Trust is a pillar for the Economic boom of data sharing, but also a must-have to build connexions with partners keeping sovereignty over the data exchanged.

On the other hand, the interoperability is “the degree to which two products, programs, etc. can be used together, or the quality of being able to be used together” (Cambridge dictionary)

Concerning data exchanges, the aim of interoperability is the ability to switch to another technology without any impact on the data flow and processes set up with some partners. Thus an organisation can use the service offering from one partner, but also another one without any disruption nor massive evolution to perform.

Interoperability can be involved in four different layers, as described by the European Interoperability Framework: legal, organisational, semantic, and technological. Being interoperable or implementing interoperable solutions is a way to keep sovereingty over data exchanges. But then, how could trust and interoperability being set up? Which concepts have to be deployed to ease sovereignty in digital data exchanges?

Gaia-X is providing a set of policies, standards and verifiable framework to do so, through the Gaia-X Compliance and the Gaia-X Technical Compatibility.

The Gaia-X Compliance ensures that data providers, consumers, and digital infrastructures for example adhere to principles of transparency, data protection, security, and European sovereignty. The Gaia-X Compliance is bringing digital trust, impossible to temper, between partners focussing on legal and organisational interoperability.
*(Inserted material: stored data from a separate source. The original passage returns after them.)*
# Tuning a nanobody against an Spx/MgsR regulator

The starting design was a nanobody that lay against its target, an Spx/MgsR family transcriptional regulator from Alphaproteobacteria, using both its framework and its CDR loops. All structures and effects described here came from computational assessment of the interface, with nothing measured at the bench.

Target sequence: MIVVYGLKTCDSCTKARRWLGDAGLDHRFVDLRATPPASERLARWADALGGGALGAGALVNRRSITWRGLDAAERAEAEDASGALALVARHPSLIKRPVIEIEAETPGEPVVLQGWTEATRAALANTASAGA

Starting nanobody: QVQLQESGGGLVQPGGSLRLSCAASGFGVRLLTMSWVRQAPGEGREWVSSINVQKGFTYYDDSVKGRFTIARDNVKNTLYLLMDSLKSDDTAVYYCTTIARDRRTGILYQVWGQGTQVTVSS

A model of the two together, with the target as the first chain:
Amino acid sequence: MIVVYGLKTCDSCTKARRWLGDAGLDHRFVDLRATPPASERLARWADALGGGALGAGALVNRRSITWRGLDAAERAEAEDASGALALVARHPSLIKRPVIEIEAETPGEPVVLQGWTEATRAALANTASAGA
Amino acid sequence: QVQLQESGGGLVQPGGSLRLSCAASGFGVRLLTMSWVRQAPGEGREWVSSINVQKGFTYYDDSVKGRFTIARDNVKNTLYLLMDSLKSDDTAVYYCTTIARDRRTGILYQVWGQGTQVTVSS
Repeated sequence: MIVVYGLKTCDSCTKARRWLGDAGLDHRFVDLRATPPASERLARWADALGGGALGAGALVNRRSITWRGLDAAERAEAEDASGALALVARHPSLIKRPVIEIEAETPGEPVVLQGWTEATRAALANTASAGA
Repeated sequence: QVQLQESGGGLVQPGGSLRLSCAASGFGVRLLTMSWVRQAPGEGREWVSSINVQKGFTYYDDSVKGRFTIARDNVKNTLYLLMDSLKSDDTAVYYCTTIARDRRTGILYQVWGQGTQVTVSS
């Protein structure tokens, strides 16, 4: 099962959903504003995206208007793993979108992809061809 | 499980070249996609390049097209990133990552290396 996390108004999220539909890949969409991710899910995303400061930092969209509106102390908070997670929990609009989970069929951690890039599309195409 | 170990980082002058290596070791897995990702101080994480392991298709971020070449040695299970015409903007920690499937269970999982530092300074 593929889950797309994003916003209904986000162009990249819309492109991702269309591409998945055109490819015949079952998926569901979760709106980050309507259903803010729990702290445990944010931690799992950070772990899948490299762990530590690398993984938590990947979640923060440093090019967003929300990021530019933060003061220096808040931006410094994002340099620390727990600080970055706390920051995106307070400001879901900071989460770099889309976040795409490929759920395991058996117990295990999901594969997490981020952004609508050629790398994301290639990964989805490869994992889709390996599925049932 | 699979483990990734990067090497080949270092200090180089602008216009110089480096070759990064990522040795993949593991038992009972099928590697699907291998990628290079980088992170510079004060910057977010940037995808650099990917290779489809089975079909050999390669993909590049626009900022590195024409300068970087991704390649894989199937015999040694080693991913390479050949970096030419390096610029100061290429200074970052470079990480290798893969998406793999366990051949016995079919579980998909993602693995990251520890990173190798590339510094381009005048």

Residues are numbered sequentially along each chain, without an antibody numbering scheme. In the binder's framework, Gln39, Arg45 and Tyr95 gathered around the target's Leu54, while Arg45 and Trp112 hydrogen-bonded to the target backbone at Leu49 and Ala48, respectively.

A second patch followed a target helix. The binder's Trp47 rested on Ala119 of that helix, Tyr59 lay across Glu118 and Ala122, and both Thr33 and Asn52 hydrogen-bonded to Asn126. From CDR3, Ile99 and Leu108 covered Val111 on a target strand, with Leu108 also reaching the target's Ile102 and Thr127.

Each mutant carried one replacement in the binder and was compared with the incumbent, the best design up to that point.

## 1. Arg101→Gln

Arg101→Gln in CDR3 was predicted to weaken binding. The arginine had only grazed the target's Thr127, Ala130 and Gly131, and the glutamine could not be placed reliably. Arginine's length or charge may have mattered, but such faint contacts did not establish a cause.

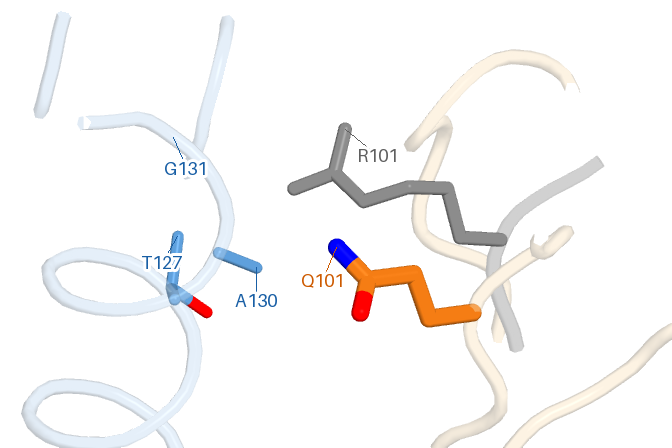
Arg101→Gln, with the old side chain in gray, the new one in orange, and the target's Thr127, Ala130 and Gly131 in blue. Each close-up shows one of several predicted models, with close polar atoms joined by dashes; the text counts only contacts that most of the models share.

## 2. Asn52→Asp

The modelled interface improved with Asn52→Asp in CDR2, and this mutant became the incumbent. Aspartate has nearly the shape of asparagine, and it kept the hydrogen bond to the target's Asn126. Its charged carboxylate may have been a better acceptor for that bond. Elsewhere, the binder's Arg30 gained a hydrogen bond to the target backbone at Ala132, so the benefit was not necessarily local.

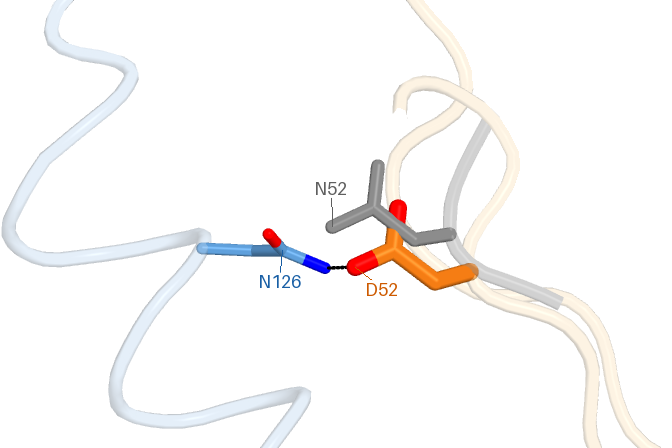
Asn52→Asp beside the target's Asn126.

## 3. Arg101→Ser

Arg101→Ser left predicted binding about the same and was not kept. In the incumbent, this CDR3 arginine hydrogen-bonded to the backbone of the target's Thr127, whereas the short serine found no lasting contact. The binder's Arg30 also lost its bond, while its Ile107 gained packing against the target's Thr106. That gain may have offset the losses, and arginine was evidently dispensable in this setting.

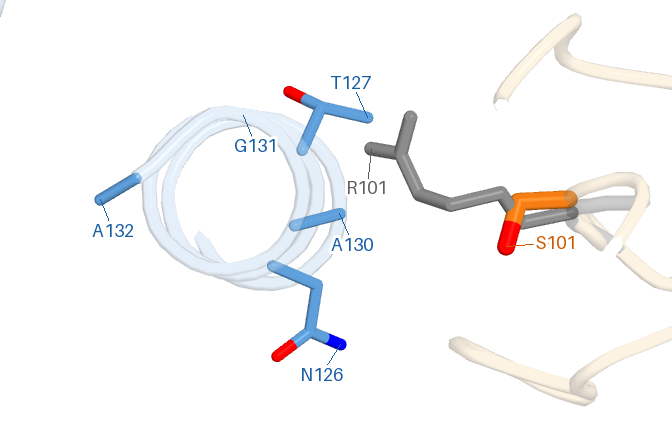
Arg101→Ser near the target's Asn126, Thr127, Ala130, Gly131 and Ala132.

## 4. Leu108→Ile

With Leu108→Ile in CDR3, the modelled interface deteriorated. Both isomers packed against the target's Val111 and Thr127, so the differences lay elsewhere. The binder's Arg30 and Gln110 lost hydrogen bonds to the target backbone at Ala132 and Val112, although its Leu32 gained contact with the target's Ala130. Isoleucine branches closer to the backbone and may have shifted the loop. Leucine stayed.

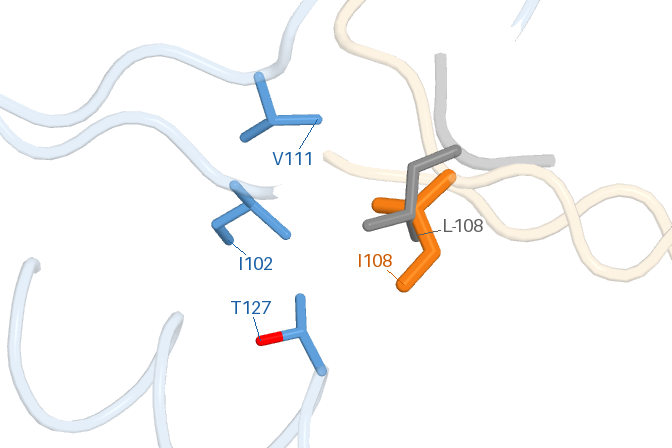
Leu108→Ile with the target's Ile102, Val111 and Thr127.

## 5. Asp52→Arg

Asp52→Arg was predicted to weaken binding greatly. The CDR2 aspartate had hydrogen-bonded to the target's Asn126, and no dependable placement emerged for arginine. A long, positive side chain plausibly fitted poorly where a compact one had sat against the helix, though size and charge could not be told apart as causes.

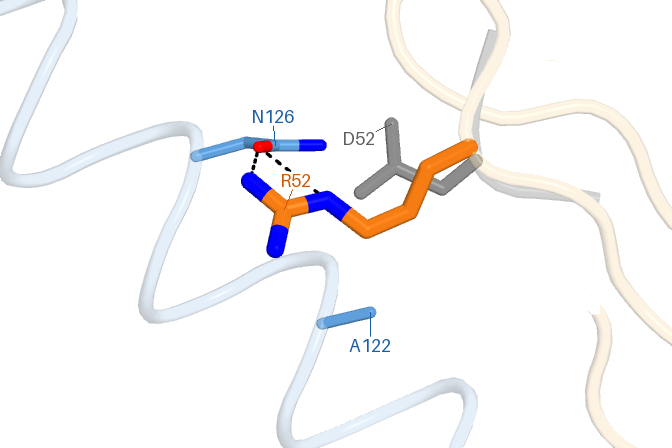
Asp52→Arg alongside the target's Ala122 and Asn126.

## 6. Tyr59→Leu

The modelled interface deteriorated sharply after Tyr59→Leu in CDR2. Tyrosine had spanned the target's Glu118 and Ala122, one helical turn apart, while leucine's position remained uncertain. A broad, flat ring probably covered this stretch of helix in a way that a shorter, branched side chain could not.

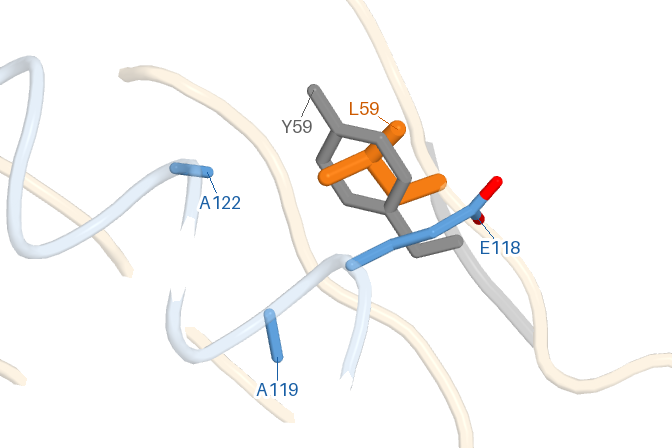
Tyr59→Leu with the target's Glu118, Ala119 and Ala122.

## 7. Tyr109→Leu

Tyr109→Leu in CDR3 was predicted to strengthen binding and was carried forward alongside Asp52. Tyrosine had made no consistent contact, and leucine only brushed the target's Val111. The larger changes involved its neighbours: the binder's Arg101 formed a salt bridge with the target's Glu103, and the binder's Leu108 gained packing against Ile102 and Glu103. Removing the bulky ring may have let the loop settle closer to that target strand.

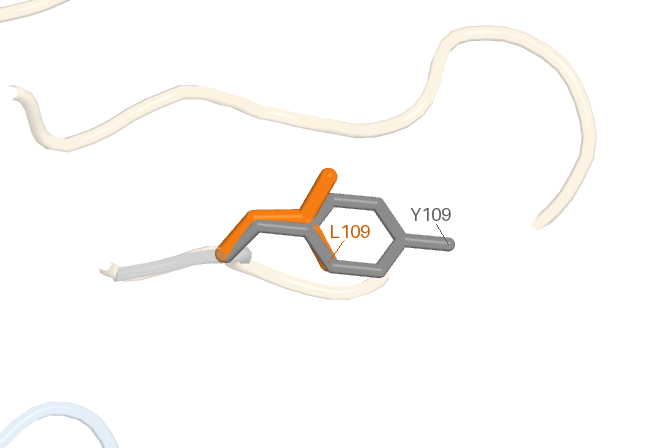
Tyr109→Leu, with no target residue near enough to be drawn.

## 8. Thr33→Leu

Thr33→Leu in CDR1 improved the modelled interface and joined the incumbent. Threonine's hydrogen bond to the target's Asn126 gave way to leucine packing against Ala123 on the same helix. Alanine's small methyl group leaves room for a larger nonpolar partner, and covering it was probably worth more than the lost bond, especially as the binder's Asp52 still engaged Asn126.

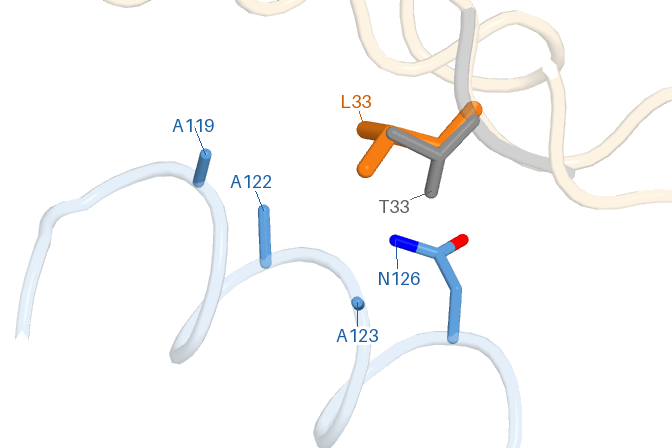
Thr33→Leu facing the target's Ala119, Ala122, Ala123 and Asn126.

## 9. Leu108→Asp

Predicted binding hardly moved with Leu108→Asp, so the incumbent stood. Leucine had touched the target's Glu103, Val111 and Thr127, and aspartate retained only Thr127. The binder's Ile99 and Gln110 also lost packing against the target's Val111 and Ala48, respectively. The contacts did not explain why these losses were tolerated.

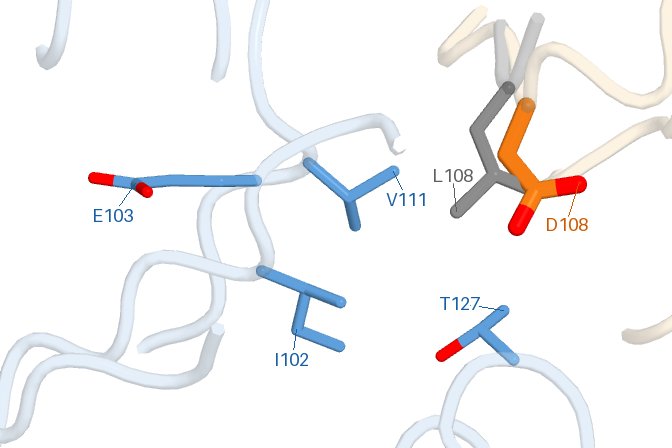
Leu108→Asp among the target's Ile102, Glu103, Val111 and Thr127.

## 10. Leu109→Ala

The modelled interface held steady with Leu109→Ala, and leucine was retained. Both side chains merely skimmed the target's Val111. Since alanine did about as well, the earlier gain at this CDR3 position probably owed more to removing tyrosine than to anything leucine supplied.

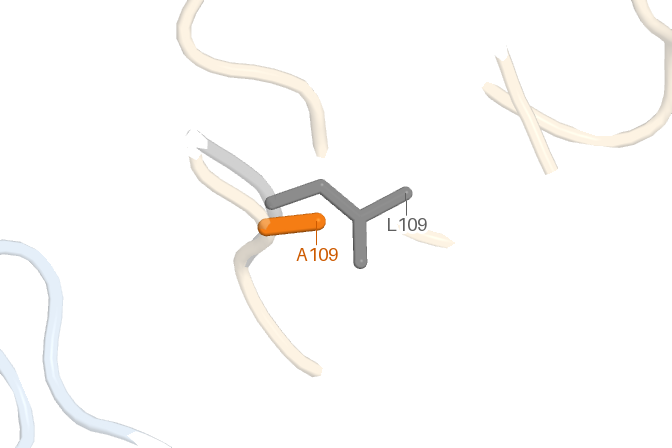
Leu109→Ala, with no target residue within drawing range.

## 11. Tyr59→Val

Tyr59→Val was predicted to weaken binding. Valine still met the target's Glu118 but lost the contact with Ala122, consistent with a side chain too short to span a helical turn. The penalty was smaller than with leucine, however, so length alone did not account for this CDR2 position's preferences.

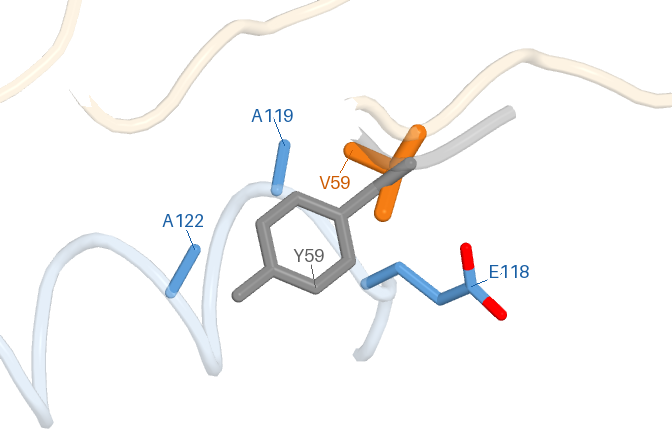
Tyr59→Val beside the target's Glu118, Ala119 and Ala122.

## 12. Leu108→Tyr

The Gaia-X Technical Compatibility is a way to validate that organisations are using the same kind of technology and technical vocabulary, easing a switch to another solution if required, and thus interoperability on the semantic and technical sides.

Conclusion

In today data-driven and digital economy, trust and interoperability are the cornerstones of digital sovereignty. By ensuring secure, transparent, and seamless data exchanges, organisations can retain control over their data with confidence and flexibility while fostering innovation and collaboration, thanks to the framework provided by Gaia-X provides the framework.